Add the following performance settings - adjust values based on your server's available RAM and expected workload:

[mysqld]
# InnoDB buffer pool - set to 50-70% of total RAM for a dedicated DB server
# For a server with 4 GB RAM:
innodb_buffer_pool_size = 2G

# Number of buffer pool instances (1 per GB of buffer pool, max 64)
innodb_buffer_pool_instances = 2

# InnoDB log file size - larger values improve write performance
innodb_log_file_size = 512M

# Flush method - O_DIRECT avoids double buffering with OS page cache
innodb_flush_method = O_DIRECT

# Max connections - default is 151, adjust based on your application needs
max_connections = 300

# Thread cache - reduces overhead of creating new threads per connection
thread_cache_size = 50

# Query cache is disabled by default in 11.8 - do not enable it
# query_cache_type = OFF

# Temp table size and max heap table size should match
tmp_table_size = 64M
max_heap_table_size = 64M

# Sort and join buffers - per-connection memory, keep conservative
sort_buffer_size = 4M
join_buffer_size = 4M

# Table open cache - increase if you have many tables
table_open_cache = 4000

# Log slow queries for optimization
slow_query_log = ON
slow_query_log_file = /var/log/mysql/slow-query.log
long_query_time = 2

The InnoDB buffer pool is the single most important tuning parameter. It caches table data and indexes in memory. On a dedicated database server, allocate 50-70% of total RAM to this setting. On a shared server where MariaDB runs alongside web services, keep it at 25-40% of RAM.

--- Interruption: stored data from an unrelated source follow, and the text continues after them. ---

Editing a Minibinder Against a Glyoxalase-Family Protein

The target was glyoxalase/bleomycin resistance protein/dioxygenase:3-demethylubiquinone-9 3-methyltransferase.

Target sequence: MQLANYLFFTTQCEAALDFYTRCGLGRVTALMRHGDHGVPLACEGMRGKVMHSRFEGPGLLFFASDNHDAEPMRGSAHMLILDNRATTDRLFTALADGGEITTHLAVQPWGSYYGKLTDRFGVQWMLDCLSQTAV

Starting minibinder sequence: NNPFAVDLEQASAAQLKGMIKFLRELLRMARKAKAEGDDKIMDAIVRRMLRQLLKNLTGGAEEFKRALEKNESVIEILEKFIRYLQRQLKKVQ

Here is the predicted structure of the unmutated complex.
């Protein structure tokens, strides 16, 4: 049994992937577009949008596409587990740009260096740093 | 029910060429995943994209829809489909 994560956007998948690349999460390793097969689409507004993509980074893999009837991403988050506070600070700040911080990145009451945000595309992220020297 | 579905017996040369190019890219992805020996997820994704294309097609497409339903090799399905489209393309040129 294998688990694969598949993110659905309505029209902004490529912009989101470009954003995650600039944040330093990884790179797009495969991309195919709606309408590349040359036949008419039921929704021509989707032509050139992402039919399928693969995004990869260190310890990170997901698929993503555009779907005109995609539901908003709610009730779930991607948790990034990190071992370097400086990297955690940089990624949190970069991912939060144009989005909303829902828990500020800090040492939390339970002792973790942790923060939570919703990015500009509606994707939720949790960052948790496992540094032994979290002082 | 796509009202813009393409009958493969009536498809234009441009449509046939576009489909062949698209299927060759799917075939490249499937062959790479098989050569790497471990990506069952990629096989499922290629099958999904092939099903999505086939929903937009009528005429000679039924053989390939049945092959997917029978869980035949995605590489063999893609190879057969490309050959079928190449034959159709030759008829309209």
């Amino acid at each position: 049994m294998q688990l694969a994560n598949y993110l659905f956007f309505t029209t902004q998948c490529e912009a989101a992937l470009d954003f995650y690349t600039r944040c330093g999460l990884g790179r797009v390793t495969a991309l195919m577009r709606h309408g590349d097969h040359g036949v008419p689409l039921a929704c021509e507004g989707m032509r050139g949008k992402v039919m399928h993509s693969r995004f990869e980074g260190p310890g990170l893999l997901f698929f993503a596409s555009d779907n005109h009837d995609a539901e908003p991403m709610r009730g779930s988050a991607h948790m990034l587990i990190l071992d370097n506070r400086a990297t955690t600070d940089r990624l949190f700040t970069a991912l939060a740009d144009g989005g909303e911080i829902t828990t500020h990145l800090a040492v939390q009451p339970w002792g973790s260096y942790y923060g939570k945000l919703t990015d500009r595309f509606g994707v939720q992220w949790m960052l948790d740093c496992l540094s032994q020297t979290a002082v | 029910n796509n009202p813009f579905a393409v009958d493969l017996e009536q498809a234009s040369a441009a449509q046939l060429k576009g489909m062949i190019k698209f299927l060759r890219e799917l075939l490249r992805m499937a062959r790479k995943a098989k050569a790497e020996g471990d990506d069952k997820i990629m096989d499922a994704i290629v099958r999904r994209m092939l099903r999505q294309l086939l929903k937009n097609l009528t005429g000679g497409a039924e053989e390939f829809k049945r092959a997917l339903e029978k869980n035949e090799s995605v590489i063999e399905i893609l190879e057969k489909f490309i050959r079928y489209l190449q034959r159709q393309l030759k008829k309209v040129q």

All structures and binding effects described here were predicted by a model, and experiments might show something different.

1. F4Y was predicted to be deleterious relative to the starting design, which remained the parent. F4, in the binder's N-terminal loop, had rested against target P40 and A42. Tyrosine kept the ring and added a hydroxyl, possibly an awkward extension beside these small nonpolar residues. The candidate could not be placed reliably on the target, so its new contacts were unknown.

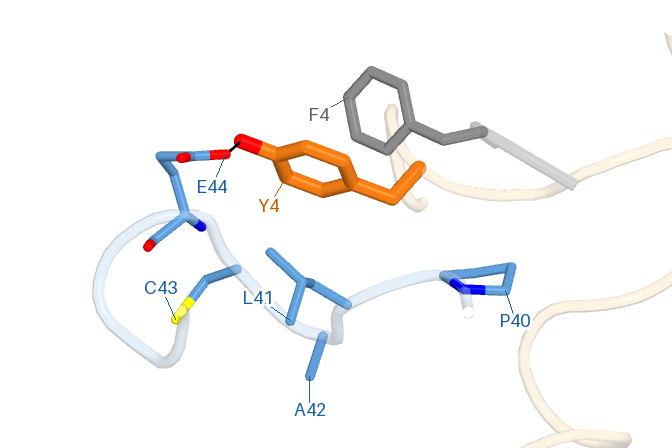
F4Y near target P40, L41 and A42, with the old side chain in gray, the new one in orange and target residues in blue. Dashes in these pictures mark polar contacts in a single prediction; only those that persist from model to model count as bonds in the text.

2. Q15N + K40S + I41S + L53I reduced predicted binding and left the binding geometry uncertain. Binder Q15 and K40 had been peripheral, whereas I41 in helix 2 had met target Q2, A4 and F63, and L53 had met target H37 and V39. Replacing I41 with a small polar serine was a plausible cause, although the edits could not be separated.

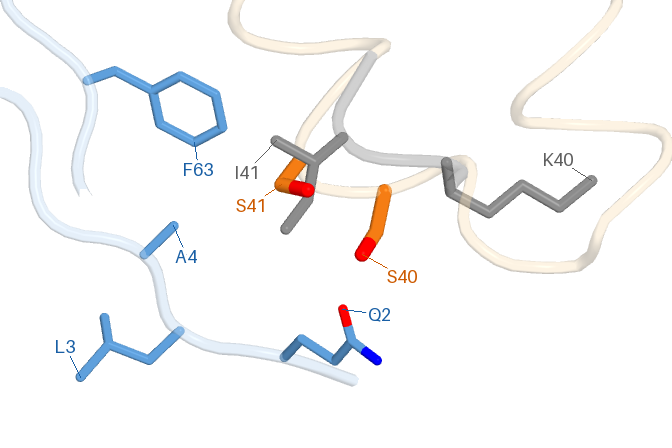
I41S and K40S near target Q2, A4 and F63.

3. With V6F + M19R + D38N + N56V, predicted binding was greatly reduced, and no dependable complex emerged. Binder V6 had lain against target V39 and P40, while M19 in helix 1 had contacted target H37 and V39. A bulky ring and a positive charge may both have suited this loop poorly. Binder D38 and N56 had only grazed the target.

The following table summarizes recommended buffer pool sizes based on available RAM:

Server RAM	Dedicated DB Server	Shared Server
2 GB	1 GB	512 MB
4 GB	2-3 GB	1 GB
8 GB	5-6 GB	2-3 GB
16 GB	10-12 GB	4-6 GB
32 GB	20-24 GB	8-12 GB

Restart MariaDB to apply all tuning changes.

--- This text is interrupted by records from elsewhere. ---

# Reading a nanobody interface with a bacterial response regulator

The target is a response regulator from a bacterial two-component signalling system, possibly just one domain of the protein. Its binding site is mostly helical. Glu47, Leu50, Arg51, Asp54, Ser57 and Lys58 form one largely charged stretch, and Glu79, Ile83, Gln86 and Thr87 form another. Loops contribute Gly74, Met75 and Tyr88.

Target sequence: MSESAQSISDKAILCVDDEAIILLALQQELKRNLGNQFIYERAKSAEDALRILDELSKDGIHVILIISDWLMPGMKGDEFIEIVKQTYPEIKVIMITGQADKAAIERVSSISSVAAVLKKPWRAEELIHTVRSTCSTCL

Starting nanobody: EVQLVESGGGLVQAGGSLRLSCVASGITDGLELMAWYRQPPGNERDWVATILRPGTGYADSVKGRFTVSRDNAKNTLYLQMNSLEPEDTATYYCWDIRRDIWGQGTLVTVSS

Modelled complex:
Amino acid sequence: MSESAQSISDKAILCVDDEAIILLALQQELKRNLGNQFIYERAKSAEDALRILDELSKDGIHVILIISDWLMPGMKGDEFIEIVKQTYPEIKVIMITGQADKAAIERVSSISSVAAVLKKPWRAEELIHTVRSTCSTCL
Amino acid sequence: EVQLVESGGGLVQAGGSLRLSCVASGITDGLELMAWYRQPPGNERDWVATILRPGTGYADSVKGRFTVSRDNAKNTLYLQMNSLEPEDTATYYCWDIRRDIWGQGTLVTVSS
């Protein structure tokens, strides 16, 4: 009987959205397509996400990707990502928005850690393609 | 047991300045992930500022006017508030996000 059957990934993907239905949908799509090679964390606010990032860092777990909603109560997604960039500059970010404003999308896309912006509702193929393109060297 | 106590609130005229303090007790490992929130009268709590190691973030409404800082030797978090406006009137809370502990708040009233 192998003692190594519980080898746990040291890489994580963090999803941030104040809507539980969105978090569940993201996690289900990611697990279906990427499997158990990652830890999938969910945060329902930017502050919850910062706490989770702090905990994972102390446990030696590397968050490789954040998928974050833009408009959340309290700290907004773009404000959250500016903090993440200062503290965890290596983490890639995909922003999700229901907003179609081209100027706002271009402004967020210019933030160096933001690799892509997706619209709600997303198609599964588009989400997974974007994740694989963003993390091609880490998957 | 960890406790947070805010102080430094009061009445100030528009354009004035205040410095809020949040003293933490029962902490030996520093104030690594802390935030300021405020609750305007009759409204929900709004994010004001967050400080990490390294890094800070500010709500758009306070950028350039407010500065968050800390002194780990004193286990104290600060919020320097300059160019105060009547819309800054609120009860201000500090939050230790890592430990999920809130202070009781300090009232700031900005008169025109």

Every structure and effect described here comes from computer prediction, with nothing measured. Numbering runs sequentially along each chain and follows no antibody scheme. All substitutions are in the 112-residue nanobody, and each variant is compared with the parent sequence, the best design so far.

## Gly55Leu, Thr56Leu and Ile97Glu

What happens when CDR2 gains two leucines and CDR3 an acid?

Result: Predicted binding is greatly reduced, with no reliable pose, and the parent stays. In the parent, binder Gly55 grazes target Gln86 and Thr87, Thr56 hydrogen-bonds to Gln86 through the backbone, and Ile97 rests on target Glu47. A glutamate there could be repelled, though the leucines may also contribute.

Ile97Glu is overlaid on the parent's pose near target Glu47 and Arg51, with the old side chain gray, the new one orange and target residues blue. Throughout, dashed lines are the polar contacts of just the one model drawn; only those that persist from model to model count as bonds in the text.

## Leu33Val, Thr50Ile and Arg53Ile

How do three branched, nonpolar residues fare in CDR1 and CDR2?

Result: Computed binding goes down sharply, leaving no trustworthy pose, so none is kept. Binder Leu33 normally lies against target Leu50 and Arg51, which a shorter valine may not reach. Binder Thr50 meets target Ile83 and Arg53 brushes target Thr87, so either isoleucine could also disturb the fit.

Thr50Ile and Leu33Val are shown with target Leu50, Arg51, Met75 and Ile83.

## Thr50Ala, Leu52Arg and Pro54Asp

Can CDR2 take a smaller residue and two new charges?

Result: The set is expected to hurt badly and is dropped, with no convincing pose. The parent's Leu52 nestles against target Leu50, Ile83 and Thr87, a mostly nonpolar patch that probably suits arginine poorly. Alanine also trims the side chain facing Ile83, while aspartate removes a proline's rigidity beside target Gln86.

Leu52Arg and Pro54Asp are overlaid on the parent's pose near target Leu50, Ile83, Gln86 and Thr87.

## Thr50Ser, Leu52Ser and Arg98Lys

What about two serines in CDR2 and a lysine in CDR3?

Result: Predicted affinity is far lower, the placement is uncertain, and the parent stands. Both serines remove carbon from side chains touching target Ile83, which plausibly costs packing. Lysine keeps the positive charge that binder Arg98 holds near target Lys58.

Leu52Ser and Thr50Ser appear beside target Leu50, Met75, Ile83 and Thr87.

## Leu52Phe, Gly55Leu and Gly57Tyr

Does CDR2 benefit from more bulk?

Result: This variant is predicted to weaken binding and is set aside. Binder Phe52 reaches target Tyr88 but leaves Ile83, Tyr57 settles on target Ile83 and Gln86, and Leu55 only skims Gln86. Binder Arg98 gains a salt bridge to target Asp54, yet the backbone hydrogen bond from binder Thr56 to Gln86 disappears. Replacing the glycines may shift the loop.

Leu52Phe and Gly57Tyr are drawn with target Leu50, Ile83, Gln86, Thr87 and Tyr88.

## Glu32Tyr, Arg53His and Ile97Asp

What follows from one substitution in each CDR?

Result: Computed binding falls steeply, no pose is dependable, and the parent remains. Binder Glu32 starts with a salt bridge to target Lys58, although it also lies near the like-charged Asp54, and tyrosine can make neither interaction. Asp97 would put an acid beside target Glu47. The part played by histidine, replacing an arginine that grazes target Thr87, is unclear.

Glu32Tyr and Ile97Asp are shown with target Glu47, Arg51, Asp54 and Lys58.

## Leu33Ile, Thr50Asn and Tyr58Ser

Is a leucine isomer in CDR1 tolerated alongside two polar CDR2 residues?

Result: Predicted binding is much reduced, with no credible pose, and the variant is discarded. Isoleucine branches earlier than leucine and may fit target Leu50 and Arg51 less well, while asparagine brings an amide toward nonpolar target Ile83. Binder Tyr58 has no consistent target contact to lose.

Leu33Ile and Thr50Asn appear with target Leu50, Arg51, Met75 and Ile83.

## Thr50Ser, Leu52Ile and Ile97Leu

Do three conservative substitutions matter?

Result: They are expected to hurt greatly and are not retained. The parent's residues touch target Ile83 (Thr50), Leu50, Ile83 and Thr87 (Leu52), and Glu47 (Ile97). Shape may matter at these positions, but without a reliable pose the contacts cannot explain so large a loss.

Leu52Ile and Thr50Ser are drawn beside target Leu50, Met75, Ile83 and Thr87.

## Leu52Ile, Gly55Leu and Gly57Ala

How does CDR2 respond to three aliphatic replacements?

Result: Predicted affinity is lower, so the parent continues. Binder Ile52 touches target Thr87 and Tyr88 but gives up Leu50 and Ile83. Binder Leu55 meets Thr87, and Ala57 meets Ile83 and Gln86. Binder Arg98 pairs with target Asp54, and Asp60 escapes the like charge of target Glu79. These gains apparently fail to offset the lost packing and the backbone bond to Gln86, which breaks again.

sudo systemctl restart mariadb

Verify the buffer pool size and other settings took effect.

sudo mariadb -u root -e "SHOW VARIABLES LIKE 'innodb_buffer_pool_size';"

The value should reflect the configured size (2 GB = 2147483648 bytes):

+-------------------------+------------+
| Variable_name           | Value      |
+-------------------------+------------+
| innodb_buffer_pool_size | 2147483648 |
+-------------------------+------------+

To monitor current connection usage and identify if you need to adjust max_connections, run this query periodically.

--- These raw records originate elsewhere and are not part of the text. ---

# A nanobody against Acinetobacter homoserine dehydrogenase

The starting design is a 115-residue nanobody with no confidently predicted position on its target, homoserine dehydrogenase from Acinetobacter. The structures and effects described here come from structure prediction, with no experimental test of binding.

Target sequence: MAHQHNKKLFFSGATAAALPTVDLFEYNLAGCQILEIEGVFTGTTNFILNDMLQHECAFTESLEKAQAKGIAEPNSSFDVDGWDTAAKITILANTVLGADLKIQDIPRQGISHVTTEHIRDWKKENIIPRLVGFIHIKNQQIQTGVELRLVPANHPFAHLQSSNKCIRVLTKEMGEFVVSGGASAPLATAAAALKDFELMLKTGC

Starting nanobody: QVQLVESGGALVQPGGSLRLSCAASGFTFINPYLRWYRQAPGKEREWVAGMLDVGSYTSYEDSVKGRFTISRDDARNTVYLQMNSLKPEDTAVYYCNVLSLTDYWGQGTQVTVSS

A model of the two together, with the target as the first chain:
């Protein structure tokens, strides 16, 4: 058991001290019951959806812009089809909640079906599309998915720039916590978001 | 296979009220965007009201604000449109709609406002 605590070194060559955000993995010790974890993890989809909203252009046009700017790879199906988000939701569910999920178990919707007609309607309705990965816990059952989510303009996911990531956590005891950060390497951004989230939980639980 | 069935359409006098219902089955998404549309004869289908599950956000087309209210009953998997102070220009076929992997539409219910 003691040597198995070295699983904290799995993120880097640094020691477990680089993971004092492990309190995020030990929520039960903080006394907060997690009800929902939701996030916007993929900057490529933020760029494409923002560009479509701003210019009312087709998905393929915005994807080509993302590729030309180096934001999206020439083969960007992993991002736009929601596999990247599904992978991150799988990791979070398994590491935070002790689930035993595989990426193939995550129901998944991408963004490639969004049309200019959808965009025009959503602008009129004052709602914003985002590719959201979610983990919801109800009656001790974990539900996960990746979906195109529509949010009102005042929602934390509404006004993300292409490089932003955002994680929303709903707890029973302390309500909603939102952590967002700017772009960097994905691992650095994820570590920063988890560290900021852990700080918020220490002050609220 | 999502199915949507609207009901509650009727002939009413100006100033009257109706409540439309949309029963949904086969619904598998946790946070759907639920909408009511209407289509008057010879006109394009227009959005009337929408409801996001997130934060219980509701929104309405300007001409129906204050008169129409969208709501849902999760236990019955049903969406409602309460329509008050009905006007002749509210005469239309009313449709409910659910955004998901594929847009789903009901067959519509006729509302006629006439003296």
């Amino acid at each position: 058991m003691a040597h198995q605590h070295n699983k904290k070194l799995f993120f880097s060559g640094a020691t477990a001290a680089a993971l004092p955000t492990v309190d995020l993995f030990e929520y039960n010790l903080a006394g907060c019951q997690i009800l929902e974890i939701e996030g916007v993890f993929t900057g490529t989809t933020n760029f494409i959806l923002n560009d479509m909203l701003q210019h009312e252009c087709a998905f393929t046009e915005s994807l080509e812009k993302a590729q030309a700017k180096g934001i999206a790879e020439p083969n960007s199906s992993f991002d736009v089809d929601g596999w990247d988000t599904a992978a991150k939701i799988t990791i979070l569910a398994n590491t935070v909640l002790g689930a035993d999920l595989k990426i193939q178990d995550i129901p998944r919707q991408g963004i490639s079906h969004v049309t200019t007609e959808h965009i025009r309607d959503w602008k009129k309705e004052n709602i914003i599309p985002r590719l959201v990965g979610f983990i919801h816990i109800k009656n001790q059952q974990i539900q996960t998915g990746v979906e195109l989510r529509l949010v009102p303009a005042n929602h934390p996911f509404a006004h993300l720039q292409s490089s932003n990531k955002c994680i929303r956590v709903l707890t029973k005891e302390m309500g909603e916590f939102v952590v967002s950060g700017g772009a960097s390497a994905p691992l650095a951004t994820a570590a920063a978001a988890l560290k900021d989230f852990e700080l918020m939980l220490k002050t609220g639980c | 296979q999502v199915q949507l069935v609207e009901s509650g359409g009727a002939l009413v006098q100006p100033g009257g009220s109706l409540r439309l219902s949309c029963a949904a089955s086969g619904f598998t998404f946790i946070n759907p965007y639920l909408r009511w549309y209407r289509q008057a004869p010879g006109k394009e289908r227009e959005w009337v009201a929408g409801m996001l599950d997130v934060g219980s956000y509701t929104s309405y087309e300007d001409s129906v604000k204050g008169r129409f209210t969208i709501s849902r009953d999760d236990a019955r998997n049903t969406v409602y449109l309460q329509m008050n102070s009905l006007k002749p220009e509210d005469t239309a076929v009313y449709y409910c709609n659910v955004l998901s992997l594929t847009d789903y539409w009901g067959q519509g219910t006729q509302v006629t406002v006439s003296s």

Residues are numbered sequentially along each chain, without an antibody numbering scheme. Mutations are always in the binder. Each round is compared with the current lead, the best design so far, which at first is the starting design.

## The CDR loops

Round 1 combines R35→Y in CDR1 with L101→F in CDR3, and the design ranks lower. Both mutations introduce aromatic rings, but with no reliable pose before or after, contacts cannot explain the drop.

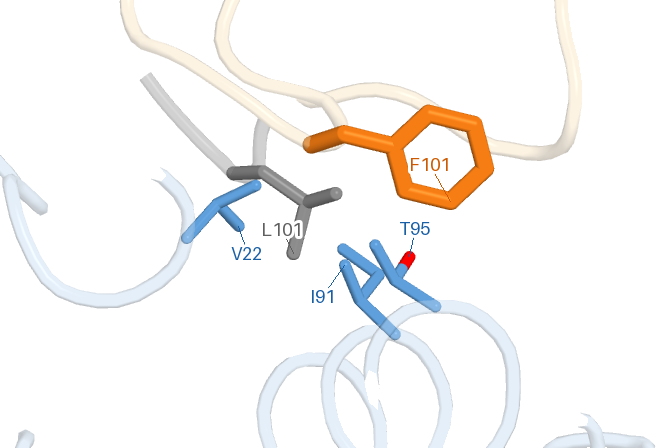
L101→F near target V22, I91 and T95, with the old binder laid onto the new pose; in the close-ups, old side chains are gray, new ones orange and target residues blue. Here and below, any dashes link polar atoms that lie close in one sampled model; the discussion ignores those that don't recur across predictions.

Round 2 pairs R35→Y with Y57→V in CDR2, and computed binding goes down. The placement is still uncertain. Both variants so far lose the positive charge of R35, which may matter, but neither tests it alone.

sudo mariadb -u root -e "SHOW STATUS LIKE 'Max_used_connections';"

If Max_used_connections is close to max_connections, increase the limit. If it stays well below, you can reduce it to free memory for the buffer pool. For ongoing database monitoring with Prometheus, set up the MySQL exporter to track these metrics over time.

Conclusion

You now have MariaDB 11.8 LTS running on openSUSE with a secured installation, remote access configured, databases and users created, firewall rules in place, binary logging enabled, automated backups, and performance tuning applied. This setup covers most production requirements for web applications and internal services.

For production hardening, consider setting up MariaDB Galera Cluster with HAProxy for high availability, enabling SSL/TLS encryption for client connections, and shipping binary logs to offsite storage for disaster recovery.